Tag Archive for: Britain in the Indo-Pacific

By filling gaps, Britain shows the way for Pacific islands’ second-level supporters

Britain is becoming a model of what a smaller partner in the Pacific should be. Since announcing its Pacific Uplift policy five years ago, Britain has taken small but stable steps in building its presence and delivering support, with a focus on filling in gaps in the assistance delivered by like-minded primary security partners in the region, such as Australia, the US, New Zealand and France. 

While it will never be one of the largest partners in the region—nor should its focus stray too far from threats closer to home—this is how Britain can best maximise the value of its support, ensuring that its engagements and programs don’t overlap with existing assistance and that they build on existing networks.  

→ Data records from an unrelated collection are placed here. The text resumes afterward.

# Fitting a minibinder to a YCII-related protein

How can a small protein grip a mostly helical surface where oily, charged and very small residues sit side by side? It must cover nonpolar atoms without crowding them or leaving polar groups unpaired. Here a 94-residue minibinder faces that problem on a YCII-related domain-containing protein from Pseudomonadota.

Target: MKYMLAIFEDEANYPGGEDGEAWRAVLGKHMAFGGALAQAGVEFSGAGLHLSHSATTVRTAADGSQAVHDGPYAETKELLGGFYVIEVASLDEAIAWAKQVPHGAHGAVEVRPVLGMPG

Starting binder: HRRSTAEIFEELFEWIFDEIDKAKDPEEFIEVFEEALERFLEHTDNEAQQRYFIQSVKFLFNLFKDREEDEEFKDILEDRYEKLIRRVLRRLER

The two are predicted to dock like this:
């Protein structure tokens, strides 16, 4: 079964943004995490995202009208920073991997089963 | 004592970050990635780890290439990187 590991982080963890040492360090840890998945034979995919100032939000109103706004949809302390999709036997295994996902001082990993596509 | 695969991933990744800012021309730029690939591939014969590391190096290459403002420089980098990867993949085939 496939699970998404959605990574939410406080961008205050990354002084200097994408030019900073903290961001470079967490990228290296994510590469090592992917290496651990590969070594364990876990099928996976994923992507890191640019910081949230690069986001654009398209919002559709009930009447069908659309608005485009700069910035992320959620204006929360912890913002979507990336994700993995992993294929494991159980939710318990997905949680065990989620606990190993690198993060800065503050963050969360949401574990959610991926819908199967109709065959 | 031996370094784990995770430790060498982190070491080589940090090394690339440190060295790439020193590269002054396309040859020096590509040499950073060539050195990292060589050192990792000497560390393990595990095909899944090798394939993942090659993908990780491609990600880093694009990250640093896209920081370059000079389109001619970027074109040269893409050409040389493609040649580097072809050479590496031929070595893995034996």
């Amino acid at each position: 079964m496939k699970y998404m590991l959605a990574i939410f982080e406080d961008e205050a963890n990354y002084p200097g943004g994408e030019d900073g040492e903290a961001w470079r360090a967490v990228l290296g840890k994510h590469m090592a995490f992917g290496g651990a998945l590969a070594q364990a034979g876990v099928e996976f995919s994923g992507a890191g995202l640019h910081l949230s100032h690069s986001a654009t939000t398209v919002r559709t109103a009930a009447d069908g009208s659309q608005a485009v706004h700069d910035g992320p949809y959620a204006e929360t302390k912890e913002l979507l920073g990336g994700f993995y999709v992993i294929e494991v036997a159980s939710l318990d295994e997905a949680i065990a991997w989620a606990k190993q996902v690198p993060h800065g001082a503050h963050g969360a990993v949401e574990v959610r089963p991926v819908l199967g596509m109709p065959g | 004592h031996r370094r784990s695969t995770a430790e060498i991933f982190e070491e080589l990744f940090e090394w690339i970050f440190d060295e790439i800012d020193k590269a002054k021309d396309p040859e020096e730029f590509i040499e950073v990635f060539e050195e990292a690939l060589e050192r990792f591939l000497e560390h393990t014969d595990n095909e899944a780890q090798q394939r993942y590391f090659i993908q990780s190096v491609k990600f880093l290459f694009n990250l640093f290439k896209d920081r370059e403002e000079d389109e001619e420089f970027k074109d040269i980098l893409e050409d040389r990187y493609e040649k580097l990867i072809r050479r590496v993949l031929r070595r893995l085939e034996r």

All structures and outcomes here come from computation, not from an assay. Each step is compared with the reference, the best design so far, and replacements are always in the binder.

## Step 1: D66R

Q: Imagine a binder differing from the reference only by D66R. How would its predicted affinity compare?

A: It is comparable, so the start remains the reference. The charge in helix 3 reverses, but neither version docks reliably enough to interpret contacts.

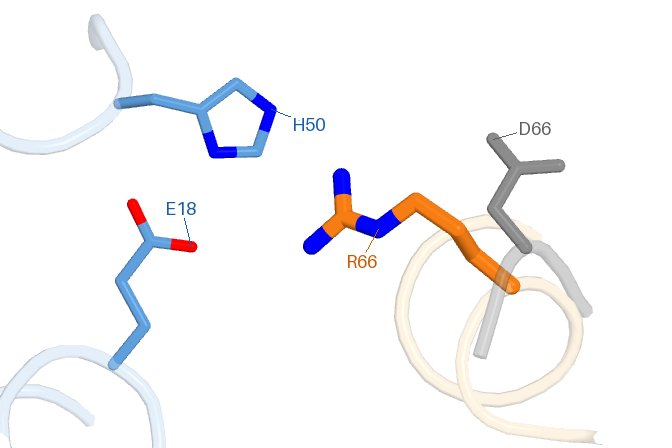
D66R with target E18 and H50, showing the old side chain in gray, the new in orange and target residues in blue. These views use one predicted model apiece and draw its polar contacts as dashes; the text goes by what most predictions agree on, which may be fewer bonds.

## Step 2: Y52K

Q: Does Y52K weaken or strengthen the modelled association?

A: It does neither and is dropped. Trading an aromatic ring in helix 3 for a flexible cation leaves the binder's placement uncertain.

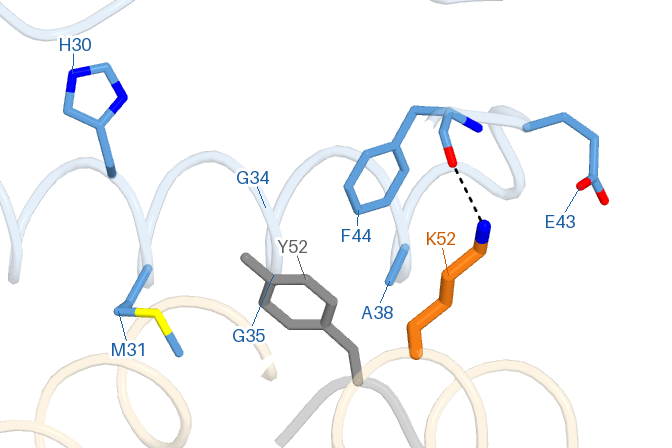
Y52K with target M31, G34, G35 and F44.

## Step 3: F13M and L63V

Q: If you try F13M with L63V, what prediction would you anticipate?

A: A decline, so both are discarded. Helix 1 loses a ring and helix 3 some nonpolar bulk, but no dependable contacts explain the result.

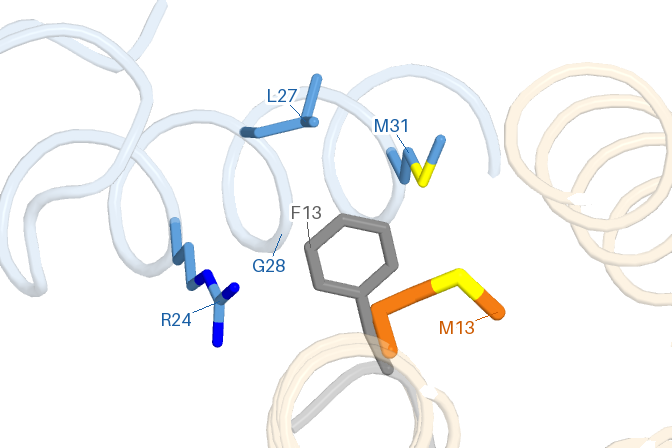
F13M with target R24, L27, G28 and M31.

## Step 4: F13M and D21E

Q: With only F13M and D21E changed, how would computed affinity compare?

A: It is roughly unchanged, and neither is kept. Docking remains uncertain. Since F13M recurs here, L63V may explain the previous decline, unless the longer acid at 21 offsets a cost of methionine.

This means listening to Pacific partners and like-minded diplomatic and security officials in the countries to understand where others aren’t already delivering support and then financing projects, delivering training, providing humanitarian and disaster relief supplies and bringing in supporting ships where and when they are most needed. 

Britain is already doing many of these things well but on a small scale. Now it is time to build on the successful initiatives it has implemented in the region and solidify its place as a leader of smaller partners.  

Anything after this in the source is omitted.